In your copy, the records appear word for word and the pictures do not appear at all.

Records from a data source
[Start of Attachment]

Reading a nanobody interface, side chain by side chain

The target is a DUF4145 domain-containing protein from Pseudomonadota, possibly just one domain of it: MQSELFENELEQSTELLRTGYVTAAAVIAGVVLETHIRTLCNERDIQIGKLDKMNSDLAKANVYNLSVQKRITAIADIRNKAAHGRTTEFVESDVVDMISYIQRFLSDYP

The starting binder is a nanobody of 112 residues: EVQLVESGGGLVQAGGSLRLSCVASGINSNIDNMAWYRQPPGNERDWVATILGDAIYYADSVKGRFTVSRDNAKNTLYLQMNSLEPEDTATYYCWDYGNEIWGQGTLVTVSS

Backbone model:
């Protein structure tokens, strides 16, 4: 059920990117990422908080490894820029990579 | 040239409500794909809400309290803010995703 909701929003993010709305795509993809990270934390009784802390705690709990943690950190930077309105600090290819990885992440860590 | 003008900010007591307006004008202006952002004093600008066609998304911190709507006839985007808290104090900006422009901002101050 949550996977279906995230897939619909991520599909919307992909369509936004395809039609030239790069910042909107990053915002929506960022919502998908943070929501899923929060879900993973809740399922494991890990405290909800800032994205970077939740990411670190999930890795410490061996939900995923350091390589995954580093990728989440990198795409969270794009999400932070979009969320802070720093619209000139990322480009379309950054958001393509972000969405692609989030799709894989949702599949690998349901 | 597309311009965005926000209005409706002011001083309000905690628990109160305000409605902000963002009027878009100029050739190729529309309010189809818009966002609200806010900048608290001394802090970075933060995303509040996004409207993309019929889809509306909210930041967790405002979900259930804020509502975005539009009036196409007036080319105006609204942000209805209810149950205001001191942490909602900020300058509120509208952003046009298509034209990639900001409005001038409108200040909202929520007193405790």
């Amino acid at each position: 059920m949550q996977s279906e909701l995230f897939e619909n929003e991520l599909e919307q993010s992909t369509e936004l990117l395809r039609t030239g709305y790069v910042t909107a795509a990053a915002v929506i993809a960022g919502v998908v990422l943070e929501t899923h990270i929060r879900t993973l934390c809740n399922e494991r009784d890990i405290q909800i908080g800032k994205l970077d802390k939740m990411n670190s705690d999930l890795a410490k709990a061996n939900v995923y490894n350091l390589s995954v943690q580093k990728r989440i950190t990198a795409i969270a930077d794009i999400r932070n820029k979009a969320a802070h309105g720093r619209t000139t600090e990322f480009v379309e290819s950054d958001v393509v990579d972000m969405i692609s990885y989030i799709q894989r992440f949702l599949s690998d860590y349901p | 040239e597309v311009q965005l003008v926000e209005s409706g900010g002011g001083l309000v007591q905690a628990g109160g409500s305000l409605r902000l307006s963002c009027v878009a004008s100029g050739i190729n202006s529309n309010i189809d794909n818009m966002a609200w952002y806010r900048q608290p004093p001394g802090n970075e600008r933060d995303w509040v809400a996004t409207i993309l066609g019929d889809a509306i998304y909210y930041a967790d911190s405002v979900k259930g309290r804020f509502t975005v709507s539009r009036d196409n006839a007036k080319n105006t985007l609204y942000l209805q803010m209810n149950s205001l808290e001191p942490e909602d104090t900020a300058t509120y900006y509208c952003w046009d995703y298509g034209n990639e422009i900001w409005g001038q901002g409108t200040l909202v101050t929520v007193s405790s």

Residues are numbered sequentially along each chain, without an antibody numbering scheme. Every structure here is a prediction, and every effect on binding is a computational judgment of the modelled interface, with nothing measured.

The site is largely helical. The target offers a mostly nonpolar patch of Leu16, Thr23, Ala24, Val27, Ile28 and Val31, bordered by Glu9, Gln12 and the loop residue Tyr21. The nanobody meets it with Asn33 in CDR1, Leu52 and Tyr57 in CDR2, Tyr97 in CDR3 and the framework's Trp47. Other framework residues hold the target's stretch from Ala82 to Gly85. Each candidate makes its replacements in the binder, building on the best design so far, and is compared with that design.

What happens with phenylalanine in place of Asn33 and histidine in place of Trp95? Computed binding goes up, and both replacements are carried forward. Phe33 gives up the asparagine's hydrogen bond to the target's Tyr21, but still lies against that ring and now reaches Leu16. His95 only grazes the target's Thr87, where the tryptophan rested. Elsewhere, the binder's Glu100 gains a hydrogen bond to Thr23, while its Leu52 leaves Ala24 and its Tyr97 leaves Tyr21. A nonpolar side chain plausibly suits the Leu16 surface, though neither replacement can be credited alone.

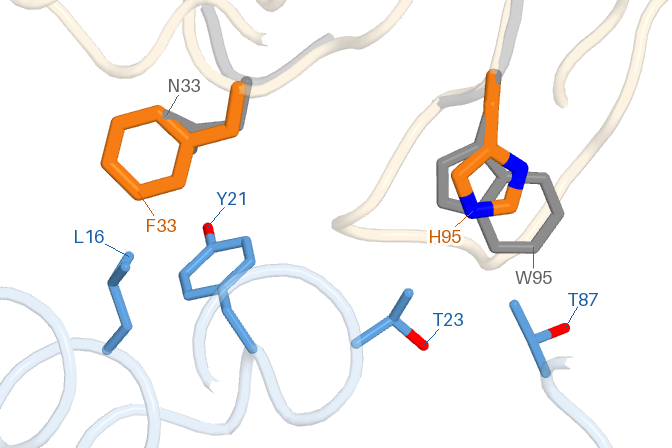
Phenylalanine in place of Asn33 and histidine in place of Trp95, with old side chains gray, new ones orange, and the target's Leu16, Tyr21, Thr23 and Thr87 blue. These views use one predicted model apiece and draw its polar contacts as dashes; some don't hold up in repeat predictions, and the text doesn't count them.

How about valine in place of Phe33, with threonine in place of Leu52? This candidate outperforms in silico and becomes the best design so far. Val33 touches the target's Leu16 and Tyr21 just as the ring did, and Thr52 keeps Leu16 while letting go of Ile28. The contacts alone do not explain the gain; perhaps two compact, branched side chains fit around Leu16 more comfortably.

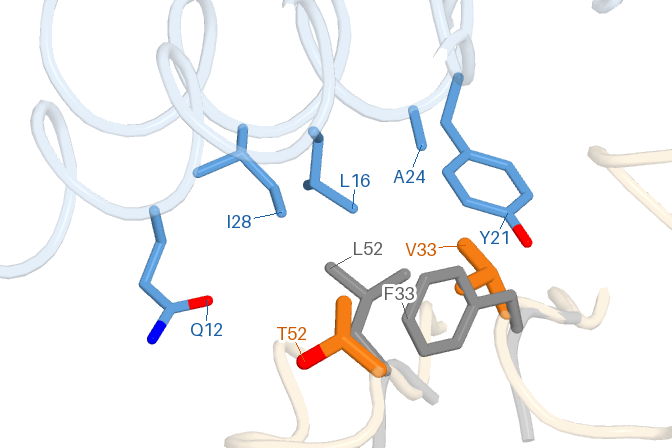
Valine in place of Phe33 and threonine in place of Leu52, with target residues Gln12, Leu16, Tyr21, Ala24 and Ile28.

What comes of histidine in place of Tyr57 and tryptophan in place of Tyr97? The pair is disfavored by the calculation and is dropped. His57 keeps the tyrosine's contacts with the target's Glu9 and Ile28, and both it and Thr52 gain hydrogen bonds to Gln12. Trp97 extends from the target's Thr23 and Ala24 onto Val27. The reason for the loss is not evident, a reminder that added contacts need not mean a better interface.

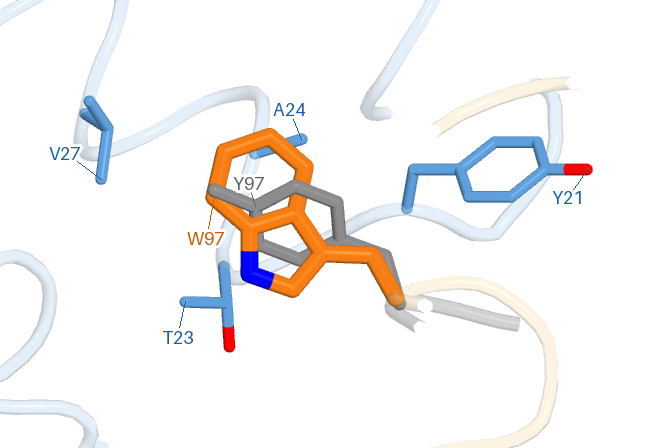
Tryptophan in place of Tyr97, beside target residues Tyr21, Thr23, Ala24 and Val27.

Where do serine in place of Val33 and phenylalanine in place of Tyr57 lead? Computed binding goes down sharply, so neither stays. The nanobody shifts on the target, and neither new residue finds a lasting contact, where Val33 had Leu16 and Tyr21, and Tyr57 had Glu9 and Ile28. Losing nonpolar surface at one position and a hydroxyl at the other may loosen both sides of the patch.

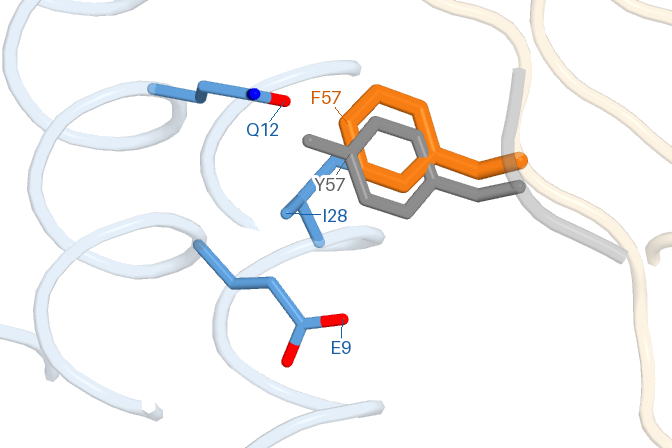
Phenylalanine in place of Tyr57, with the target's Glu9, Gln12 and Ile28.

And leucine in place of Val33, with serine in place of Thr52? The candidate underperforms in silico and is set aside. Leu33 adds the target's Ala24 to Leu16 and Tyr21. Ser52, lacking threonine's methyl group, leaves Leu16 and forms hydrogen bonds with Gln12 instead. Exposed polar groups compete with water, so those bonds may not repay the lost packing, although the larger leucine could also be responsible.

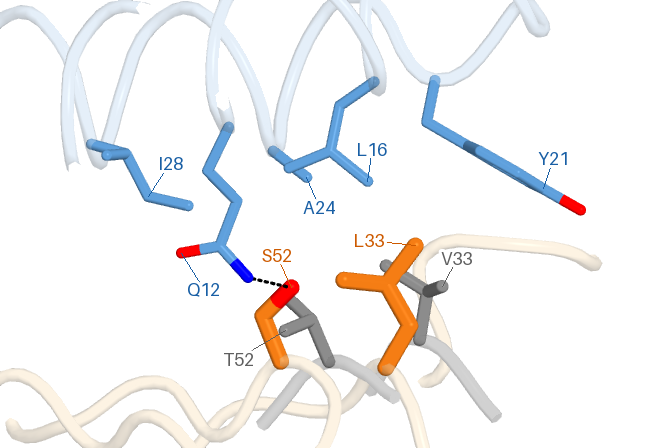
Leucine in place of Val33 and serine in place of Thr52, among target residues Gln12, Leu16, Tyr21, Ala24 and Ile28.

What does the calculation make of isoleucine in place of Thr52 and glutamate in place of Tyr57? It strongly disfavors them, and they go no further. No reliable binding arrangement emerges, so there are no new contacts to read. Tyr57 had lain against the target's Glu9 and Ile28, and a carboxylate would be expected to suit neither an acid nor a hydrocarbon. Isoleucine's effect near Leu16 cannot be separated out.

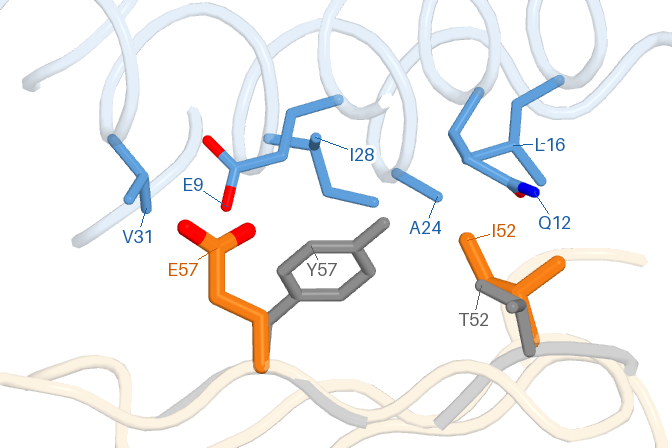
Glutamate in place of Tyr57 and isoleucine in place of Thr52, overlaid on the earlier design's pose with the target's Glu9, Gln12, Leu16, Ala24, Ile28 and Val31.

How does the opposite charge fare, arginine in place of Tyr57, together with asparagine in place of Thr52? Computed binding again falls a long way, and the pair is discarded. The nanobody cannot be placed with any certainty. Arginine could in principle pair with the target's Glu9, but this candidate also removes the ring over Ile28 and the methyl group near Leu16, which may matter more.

[End of Attachment]

▸ **Response below**:
Reading a nanobody interface, side chain by side chain

The target is a DUF4145 domain-containing protein from Pseudomonadota, possibly just one domain of it: MQSELFENELEQSTELLRTGYVTAAAVIAGVVLETHIRTLCNERDIQIGKLDKMNSDLAKANVYNLSVQKRITAIADIRNKAAHGRTTEFVESDVVDMISYIQRFLSDYP

The starting binder is a nanobody of 112 residues: EVQLVESGGGLVQAGGSLRLSCVASGINSNIDNMAWYRQPPGNERDWVATILGDAIYYADSVKGRFTVSRDNAKNTLYLQMNSLEPEDTATYYCWDYGNEIWGQGTLVTVSS

Backbone model:
């Protein structure tokens, strides 16, 4: 059920990117990422908080490894820029990579 | 040239409500794909809400309290803010995703 909701929003993010709305795509993809990270934390009784802390705690709990943690950190930077309105600090290819990885992440860590 | 003008900010007591307006004008202006952002004093600008066609998304911190709507006839985007808290104090900006422009901002101050 949550996977279906995230897939619909991520599909919307992909369509936004395809039609030239790069910042909107990053915002929506960022919502998908943070929501899923929060879900993973809740399922494991890990405290909800800032994205970077939740990411670190999930890795410490061996939900995923350091390589995954580093990728989440990198795409969270794009999400932070979009969320802070720093619209000139990322480009379309950054958001393509972000969405692609989030799709894989949702599949690998349901 | 597309311009965005926000209005409706002011001083309000905690628990109160305000409605902000963002009027878009100029050739190729529309309010189809818009966002609200806010900048608290001394802090970075933060995303509040996004409207993309019929889809509306909210930041967790405002979900259930804020509502975005539009009036196409007036080319105006609204942000209805209810149950205001001191942490909602900020300058509120509208952003046009298509034209990639900001409005001038409108200040909202929520007193405790």
């Amino acid at each position: 059920m949550q996977s279906e909701l995230f897939e619909n929003e991520l599909e919307q993010s992909t369509e936004l990117l395809r039609t030239g709305y790069v910042t909107a795509a990053a915002v929506i993809a960022g919502v998908v990422l943070e929501t899923h990270i929060r879900t993973l934390c809740n399922e494991r009784d890990i405290q909800i908080g800032k994205l970077d802390k939740m990411n670190s705690d999930l890795a410490k709990a061996n939900v995923y490894n350091l390589s995954v943690q580093k990728r989440i950190t990198a795409i969270a930077d794009i999400r932070n820029k979009a969320a802070h309105g720093r619209t000139t600090e990322f480009v379309e290819s950054d958001v393509v990579d972000m969405i692609s990885y989030i799709q894989r992440f949702l599949s690998d860590y349901p | 040239e597309v311009q965005l003008v926000e209005s409706g900010g002011g001083l309000v007591q905690a628990g109160g409500s305000l409605r902000l307006s963002c009027v878009a004008s100029g050739i190729n202006s529309n309010i189809d794909n818009m966002a609200w952002y806010r900048q608290p004093p001394g802090n970075e600008r933060d995303w509040v809400a996004t409207i993309l066609g019929d889809a509306i998304y909210y930041a967790d911190s405002v979900k259930g309290r804020f509502t975005v709507s539009r009036d196409n006839a007036k080319n105006t985007l609204y942000l209805q803010m209810n149950s205001l808290e001191p942490e909602d104090t900020a300058t509120y900006y509208c952003w046009d995703y298509g034209n990639e422009i900001w409005g001038q901002g409108t200040l909202v101050t929520v007193s405790s």

Residues are numbered sequentially along each chain, without an antibody numbering scheme. Every structure here is a prediction, and every effect on binding is a computational judgment of the modelled interface, with nothing measured.

The site is largely helical. The target offers a mostly nonpolar patch of Leu16, Thr23, Ala24, Val27, Ile28 and Val31, bordered by Glu9, Gln12 and the loop residue Tyr21. The nanobody meets it with Asn33 in CDR1, Leu52 and Tyr57 in CDR2, Tyr97 in CDR3 and the framework's Trp47. Other framework residues hold the target's stretch from Ala82 to Gly85. Each candidate makes its replacements in the binder, building on the best design so far, and is compared with that design.

What happens with phenylalanine in place of Asn33 and histidine in place of Trp95? Computed binding goes up, and both replacements are carried forward. Phe33 gives up the asparagine's hydrogen bond to the target's Tyr21, but still lies against that ring and now reaches Leu16. His95 only grazes the target's Thr87, where the tryptophan rested. Elsewhere, the binder's Glu100 gains a hydrogen bond to Thr23, while its Leu52 leaves Ala24 and its Tyr97 leaves Tyr21. A nonpolar side chain plausibly suits the Leu16 surface, though neither replacement can be credited alone.

Phenylalanine in place of Asn33 and histidine in place of Trp95, with old side chains gray, new ones orange, and the target's Leu16, Tyr21, Thr23 and Thr87 blue. These views use one predicted model apiece and draw its polar contacts as dashes; some don't hold up in repeat predictions, and the text doesn't count them.

How about valine in place of Phe33, with threonine in place of Leu52? This candidate outperforms in silico and becomes the best design so far. Val33 touches the target's Leu16 and Tyr21 just as the ring did, and Thr52 keeps Leu16 while letting go of Ile28. The contacts alone do not explain the gain; perhaps two compact, branched side chains fit around Leu16 more comfortably.

Valine in place of Phe33 and threonine in place of Leu52, with target residues Gln12, Leu16, Tyr21, Ala24 and Ile28.

What comes of histidine in place of Tyr57 and tryptophan in place of Tyr97? The pair is disfavored by the calculation and is dropped. His57 keeps the tyrosine's contacts with the target's Glu9 and Ile28, and both it and Thr52 gain hydrogen bonds to Gln12. Trp97 extends from the target's Thr23 and Ala24 onto Val27. The reason for the loss is not evident, a reminder that added contacts need not mean a better interface.

Tryptophan in place of Tyr97, beside target residues Tyr21, Thr23, Ala24 and Val27.

Where do serine in place of Val33 and phenylalanine in place of Tyr57 lead? Computed binding goes down sharply, so neither stays. The nanobody shifts on the target, and neither new residue finds a lasting contact, where Val33 had Leu16 and Tyr21, and Tyr57 had Glu9 and Ile28. Losing nonpolar surface at one position and a hydroxyl at the other may loosen both sides of the patch.

Phenylalanine in place of Tyr57, with the target's Glu9, Gln12 and Ile28.

And leucine in place of Val33, with serine in place of Thr52? The candidate underperforms in silico and is set aside. Leu33 adds the target's Ala24 to Leu16 and Tyr21. Ser52, lacking threonine's methyl group, leaves Leu16 and forms hydrogen bonds with Gln12 instead. Exposed polar groups compete with water, so those bonds may not repay the lost packing, although the larger leucine could also be responsible.

Leucine in place of Val33 and serine in place of Thr52, among target residues Gln12, Leu16, Tyr21, Ala24 and Ile28.

What does the calculation make of isoleucine in place of Thr52 and glutamate in place of Tyr57? It strongly disfavors them, and they go no further. No reliable binding arrangement emerges, so there are no new contacts to read. Tyr57 had lain against the target's Glu9 and Ile28, and a carboxylate would be expected to suit neither an acid nor a hydrocarbon. Isoleucine's effect near Leu16 cannot be separated out.

Glutamate in place of Tyr57 and isoleucine in place of Thr52, overlaid on the earlier design's pose with the target's Glu9, Gln12, Leu16, Ala24, Ile28 and Val31.

How does the opposite charge fare, arginine in place of Tyr57, together with asparagine in place of Thr52? Computed binding again falls a long way, and the pair is discarded. The nanobody cannot be placed with any certainty. Arginine could in principle pair with the target's Glu9, but this candidate also removes the ring over Ile28 and the methyl group near Leu16, which may matter more.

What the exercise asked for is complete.